Collection entries →
[Start of Attachment]

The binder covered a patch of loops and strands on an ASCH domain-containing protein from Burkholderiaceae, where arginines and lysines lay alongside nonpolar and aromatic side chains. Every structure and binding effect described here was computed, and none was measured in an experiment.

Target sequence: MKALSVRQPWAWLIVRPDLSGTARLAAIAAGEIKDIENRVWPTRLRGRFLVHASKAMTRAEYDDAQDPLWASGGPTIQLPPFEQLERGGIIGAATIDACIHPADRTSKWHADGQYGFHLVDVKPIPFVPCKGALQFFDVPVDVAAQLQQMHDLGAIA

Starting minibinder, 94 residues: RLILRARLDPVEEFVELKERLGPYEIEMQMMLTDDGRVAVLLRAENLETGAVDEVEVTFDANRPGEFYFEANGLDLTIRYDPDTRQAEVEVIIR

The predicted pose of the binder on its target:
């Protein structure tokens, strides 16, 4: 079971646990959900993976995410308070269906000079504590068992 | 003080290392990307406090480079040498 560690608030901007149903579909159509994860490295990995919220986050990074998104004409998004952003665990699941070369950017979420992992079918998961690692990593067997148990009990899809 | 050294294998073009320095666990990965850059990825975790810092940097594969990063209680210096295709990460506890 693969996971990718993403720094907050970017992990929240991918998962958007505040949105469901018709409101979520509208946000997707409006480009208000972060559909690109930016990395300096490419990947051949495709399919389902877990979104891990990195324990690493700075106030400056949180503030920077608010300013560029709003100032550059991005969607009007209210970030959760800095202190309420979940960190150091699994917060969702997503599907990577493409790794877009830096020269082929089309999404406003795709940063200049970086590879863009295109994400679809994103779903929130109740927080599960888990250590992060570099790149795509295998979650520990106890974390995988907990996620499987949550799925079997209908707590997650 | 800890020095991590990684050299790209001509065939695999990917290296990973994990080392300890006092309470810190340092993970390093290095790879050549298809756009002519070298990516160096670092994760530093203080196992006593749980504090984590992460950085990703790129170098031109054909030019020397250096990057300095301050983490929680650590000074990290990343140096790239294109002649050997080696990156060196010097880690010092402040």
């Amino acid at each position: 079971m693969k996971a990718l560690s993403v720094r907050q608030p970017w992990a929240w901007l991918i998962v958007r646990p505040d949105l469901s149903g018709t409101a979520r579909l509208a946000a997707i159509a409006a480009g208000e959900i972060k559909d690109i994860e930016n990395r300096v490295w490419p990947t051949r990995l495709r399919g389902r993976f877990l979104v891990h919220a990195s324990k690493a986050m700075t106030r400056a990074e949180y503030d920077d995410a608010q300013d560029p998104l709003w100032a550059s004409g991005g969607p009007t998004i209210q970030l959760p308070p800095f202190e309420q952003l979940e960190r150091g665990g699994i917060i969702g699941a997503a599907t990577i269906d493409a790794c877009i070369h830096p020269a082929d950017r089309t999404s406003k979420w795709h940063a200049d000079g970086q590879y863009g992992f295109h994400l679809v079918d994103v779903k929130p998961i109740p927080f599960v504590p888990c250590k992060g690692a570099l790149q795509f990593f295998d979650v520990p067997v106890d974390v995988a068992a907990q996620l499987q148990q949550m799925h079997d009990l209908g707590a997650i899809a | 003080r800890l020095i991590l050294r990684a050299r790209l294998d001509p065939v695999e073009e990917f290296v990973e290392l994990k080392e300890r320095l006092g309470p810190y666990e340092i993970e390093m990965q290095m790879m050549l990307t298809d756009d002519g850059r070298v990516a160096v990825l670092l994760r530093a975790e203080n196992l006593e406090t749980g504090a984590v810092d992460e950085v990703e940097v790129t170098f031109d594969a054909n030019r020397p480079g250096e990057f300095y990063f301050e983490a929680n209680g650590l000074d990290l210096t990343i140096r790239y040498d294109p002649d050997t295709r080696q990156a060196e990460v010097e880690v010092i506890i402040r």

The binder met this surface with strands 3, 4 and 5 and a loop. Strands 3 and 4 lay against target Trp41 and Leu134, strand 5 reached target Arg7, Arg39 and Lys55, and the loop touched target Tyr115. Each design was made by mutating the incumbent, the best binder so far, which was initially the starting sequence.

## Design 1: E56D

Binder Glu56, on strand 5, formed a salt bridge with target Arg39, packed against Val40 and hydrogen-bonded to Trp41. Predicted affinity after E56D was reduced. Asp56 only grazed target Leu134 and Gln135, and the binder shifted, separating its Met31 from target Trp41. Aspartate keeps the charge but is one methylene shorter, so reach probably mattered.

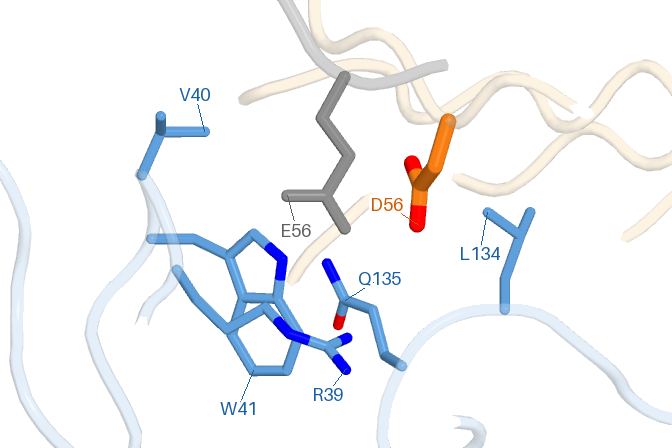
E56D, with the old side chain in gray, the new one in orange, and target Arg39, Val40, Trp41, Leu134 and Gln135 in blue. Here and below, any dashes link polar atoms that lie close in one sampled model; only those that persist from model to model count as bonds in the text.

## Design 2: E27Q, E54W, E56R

[End of Attachment]

To do → Each line above that includes "only" should be shown.

Result of the task →
Binder Glu56, on strand 5, formed a salt bridge with target Arg39, packed against Val40 and hydrogen-bonded to Trp41. Predicted affinity after E56D was reduced. Asp56 only grazed target Leu134 and Gln135, and the binder shifted, separating its Met31 from target Trp41. Aspartate keeps the charge but is one methylene shorter, so reach probably mattered.
E56D, with the old side chain in gray, the new one in orange, and target Arg39, Val40, Trp41, Leu134 and Gln135 in blue. Here and below, any dashes link polar atoms that lie close in one sampled model; only those that persist from model to model count as bonds in the text.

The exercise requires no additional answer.